Being a school liaison officer for the Codiac detachment, Fader approached the schools in Riverview. Through the surveillance footage, they made a tentative identification of "Four" and "Nax." They told Fader that if "Nax" was who they thought, he was now attending Sheridan College in Oakville. But that information wasn't enough to make an arrest. So Fader kept investigating and building evidence.

Building a case

With 15 minutes to spare at the end of a shift, Fader sat down at his desk and did an internet search for "Oakville graffiti." Within a few minutes he spotted a match. In a photo on a local blog, Fader noticed the unmistakable "Nax" tag written on an Oakville bus shelter. It was the same tag that was splattered all over Moncton.

"Once I had that last piece of the puzzle, I decided to dedicate my time to deal with all the prolific writers," he says.
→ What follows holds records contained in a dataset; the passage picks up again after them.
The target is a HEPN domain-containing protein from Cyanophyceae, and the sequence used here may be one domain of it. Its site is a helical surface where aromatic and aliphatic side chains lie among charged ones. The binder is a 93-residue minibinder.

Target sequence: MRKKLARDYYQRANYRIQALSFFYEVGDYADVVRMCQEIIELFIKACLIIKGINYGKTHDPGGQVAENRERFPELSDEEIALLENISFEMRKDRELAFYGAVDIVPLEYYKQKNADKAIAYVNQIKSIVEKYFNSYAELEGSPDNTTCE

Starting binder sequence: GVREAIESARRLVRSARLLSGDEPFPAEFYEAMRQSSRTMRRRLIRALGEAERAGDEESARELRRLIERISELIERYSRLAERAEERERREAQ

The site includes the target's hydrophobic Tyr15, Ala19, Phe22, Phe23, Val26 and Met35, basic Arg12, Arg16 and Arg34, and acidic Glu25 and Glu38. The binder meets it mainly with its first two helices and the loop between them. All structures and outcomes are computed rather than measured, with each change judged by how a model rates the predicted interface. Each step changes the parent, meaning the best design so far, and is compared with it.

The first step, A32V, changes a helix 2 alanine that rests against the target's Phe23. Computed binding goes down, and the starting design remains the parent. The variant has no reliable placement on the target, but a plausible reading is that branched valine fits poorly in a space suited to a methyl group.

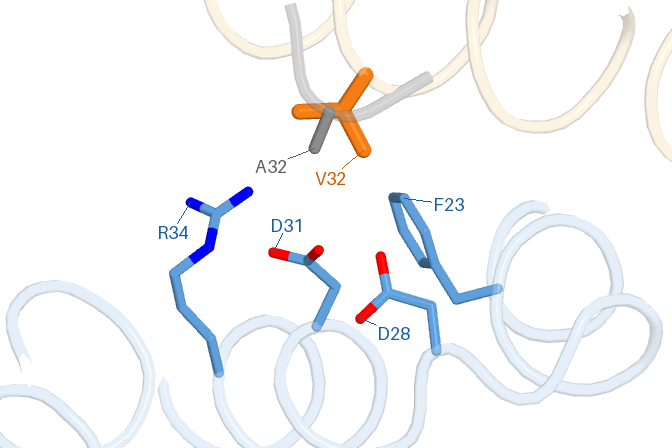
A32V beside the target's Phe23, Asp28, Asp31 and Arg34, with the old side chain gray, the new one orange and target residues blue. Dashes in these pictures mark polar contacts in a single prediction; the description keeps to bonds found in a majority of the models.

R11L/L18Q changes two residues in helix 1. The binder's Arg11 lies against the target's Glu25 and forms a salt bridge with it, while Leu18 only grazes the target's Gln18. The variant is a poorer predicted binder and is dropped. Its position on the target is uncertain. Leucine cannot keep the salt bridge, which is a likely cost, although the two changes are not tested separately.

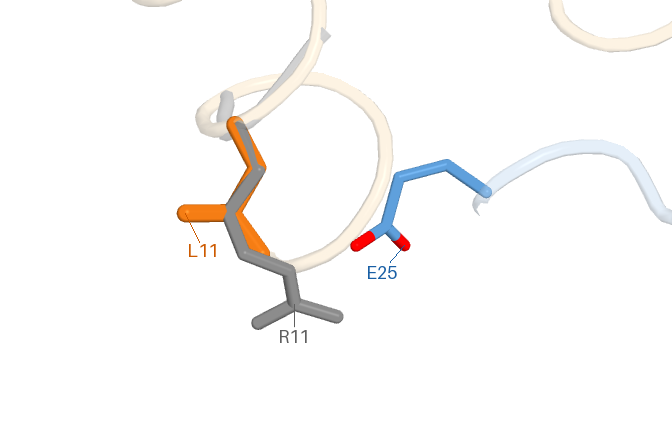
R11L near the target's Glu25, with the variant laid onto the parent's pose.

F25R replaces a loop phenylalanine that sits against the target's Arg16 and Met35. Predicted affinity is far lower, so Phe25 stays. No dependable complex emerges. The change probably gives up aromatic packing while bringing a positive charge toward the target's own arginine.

Fader was able to arrest "Nax" and tracked down "Four" after he was able to match his shoe prints to the scene of a huge tag on an underpass. Through police interviews, "Four" admitted to his involvement and identified three other writers in the local graffiti subculture.

"Four" was charged for 64 counts of mischief. He subsequently pled guilty and was placed on probation, ordered to perform community service and pay restitution. "Nax" and the other writers faced similar charges.

Fader encourages other officers to take the time to work on graffiti cases in their communities.

"These are solvable crimes," he says. "I've successfully prosecuted graffiti writers without ever seeing them do a tag. It can be done, you just have to put the work in."